We also left room to add things after art had worked their magic – often creating new story actions sparked by seeing their work, or when the technical team developed new features which presented an opportunity to approach a story action or plot point in a completely different way. Our process and documentation were creative constraints; flexible structures used to propel our international, flexible working team through production.
What did you learn from this, then?
Personally, so much – it was an incredible privilege to work on Saltsea Chronicles, so early in the project, with a team of excellent writers in a supportive, forward-thinking studio. Seeing your ideas – your characters, conversations, locales be brought to life so deftly is amazing.
But enough about me. Some takeaways for you, if you’re reading this thinking of running a similar process or learning from it in general.
- Do hire a writer for your game, it’s worth it, I promise
- Do design processes which adhere to your aims, and which are complementary to the needs of your team. So, for example, it was important to us to: 1. be able to recruit widely because of our aims with the writing (we wanted YA, SF and interdisciplinary perspectives); 2. to diversify our pool of potential writers so we had lots of perspectives to inform the world building, and finally; 3. because a very high priority was excellent dialogue skills (meaning that we recruited with that in mind regardless of disciplinary background). In that context we went beyond game writers in our recruitment, but because of that we needed to shape our tools and processes around people with little to no games writing experience. Therefore...
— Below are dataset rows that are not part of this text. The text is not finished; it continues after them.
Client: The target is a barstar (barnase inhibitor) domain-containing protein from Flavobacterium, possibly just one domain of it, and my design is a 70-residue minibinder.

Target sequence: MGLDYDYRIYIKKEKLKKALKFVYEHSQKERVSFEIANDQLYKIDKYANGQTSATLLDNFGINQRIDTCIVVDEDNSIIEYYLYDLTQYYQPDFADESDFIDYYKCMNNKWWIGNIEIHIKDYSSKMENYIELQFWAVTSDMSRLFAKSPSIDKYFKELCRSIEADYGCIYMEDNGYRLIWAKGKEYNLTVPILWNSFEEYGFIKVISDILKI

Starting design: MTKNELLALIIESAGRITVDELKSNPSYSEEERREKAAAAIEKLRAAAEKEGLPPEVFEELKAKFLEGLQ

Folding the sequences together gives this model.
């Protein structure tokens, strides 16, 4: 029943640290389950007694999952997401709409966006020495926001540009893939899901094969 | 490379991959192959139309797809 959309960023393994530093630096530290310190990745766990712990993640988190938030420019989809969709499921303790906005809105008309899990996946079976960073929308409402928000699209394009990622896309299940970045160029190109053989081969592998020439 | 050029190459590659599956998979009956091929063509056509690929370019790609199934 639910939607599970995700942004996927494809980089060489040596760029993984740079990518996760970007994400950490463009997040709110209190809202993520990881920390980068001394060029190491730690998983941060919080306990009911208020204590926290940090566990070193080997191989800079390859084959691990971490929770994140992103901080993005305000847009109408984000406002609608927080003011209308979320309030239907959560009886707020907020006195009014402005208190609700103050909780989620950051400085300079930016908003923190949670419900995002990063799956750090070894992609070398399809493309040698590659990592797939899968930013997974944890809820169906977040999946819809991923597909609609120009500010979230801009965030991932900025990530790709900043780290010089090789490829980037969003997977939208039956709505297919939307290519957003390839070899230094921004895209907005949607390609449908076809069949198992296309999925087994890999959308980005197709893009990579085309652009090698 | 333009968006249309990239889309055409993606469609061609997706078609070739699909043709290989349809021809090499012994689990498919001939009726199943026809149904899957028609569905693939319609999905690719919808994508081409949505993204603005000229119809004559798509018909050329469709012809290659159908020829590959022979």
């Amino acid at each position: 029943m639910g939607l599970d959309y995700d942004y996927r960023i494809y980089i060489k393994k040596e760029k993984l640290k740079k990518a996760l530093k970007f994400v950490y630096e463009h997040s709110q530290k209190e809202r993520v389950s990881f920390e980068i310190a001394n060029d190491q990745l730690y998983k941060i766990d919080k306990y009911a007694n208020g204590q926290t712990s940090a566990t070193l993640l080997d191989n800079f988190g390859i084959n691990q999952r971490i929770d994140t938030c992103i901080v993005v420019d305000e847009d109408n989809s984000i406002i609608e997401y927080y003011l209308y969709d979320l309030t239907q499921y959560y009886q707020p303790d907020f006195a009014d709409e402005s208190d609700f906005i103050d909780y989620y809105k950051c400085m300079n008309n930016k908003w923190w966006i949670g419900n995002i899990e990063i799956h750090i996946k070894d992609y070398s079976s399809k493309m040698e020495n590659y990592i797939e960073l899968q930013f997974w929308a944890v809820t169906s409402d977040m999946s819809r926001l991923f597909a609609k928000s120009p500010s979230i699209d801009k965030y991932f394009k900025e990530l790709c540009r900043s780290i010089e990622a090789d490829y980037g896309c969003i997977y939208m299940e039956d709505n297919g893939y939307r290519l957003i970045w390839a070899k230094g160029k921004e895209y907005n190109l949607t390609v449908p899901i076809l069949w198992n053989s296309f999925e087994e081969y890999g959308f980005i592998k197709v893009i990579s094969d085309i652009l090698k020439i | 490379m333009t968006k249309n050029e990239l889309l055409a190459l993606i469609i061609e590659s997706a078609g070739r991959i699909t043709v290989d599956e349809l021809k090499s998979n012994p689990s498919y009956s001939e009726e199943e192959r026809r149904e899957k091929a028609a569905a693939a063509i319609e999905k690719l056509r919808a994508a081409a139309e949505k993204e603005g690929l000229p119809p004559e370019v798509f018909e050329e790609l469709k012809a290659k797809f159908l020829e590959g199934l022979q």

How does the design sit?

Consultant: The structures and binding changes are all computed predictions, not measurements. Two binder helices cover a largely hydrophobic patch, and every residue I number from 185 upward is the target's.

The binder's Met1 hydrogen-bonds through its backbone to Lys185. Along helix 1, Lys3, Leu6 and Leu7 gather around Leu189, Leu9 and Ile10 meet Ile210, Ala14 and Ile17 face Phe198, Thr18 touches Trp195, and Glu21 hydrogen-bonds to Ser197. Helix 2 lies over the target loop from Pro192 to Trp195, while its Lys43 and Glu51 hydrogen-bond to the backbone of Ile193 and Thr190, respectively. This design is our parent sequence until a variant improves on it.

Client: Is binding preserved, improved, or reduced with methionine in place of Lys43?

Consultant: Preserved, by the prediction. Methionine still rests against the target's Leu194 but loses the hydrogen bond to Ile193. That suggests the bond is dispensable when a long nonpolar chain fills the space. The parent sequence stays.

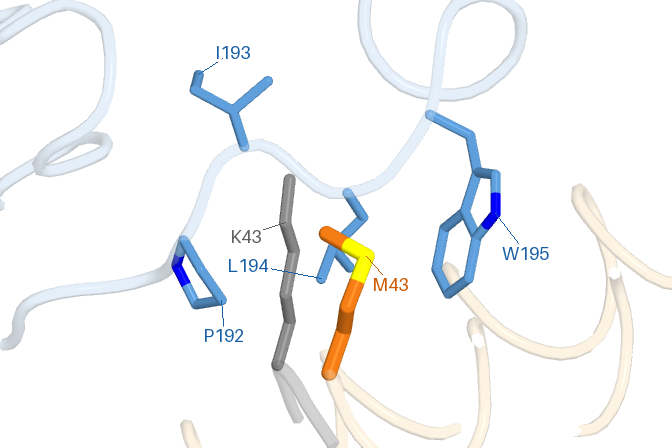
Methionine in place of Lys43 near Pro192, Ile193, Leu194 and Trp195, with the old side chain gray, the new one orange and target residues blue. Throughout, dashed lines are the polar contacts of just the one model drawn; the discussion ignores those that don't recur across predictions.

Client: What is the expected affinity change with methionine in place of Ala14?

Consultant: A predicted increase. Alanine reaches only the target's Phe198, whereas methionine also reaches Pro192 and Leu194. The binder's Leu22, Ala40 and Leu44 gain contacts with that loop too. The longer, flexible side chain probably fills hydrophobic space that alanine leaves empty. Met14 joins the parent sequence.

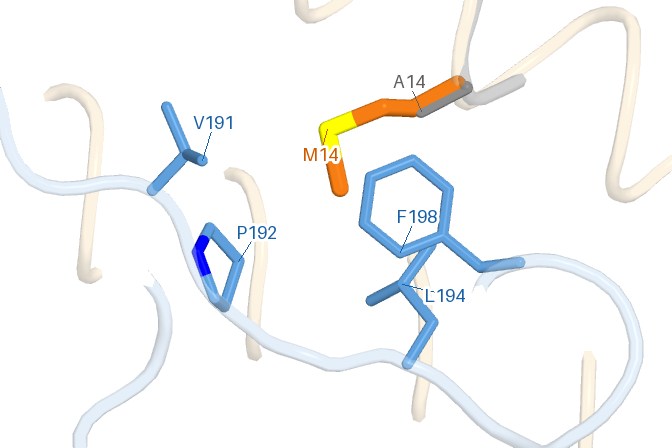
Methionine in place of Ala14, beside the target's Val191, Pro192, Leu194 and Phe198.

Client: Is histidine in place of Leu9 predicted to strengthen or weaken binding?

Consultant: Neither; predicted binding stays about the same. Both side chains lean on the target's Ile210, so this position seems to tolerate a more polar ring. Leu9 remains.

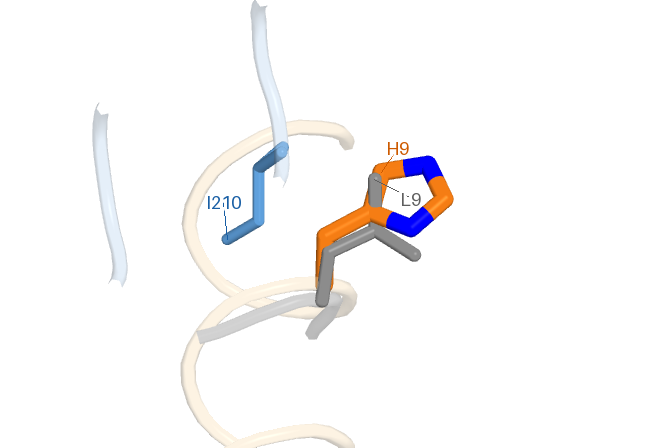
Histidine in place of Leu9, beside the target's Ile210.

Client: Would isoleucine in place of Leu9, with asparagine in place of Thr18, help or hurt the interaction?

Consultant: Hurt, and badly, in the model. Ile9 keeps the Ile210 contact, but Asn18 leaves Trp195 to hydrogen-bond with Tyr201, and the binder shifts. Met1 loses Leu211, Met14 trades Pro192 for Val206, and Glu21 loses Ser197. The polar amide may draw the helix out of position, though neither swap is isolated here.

- Do think carefully about how you work with writers from outside of games. While games writing is a very discipline-specific skill, it is something that – with support – writers from other disciplines can learn! Most of all you need to work carefully on the systems of onboarding and training – to not just hope it's picked up, rather to specifically support the development of disciplinary-specific tools, craft etc. Some writing skills can be transferable, but you do need someone taking care of how the writing is integrated into the design of the game (narrative design – in this case we kept that off the plates of the writers and Hannah & Char led as CD & Story Lead), and you do need writers willing to and interested in learning and developing in the context of games (a film writer e.g. can't come in and expect to still write in the same way, they need to be interested in and eager to develop). So – we're not saying a film or theatre or novel writer can instantly become a game writer, but we did design a system of onboarding, documentation and recruitment which skilled our writers up so we had access to that wider pool that met our other aims.
- Do, therefore, train ‘non games writers’ on what it means to write for a game, and make sure, if you have a writers room, there is someone there with experience and time to support them with documentation, tools, and other support.
- Don’t think that forms, format and processes run at odds with the creative process – they most often enable it.
- Do keep track of all your detailed ideas, your characters and your locations. Consistency is not only makes your game stronger, it’s a time saver for your team. Don't spend too much time setting it up though. Worldbuilding could go on forever. Build the parameters, and then if you need more questions answered, discover them in the process.
- Don’t be precious. Ideas and minds change. That’s what makes them great. It's better to have pillars and structure for finding the work than it is a 'finished vision' for a product guiding a process.
I hope you enjoyed this insight into how the story team worked together to produce the story work on Saltsea Chronicles, and hopefully all of this is invisible to you when you play! We can't wait to hear the stories you discover, the people you meet, and the pathways you chart when you play.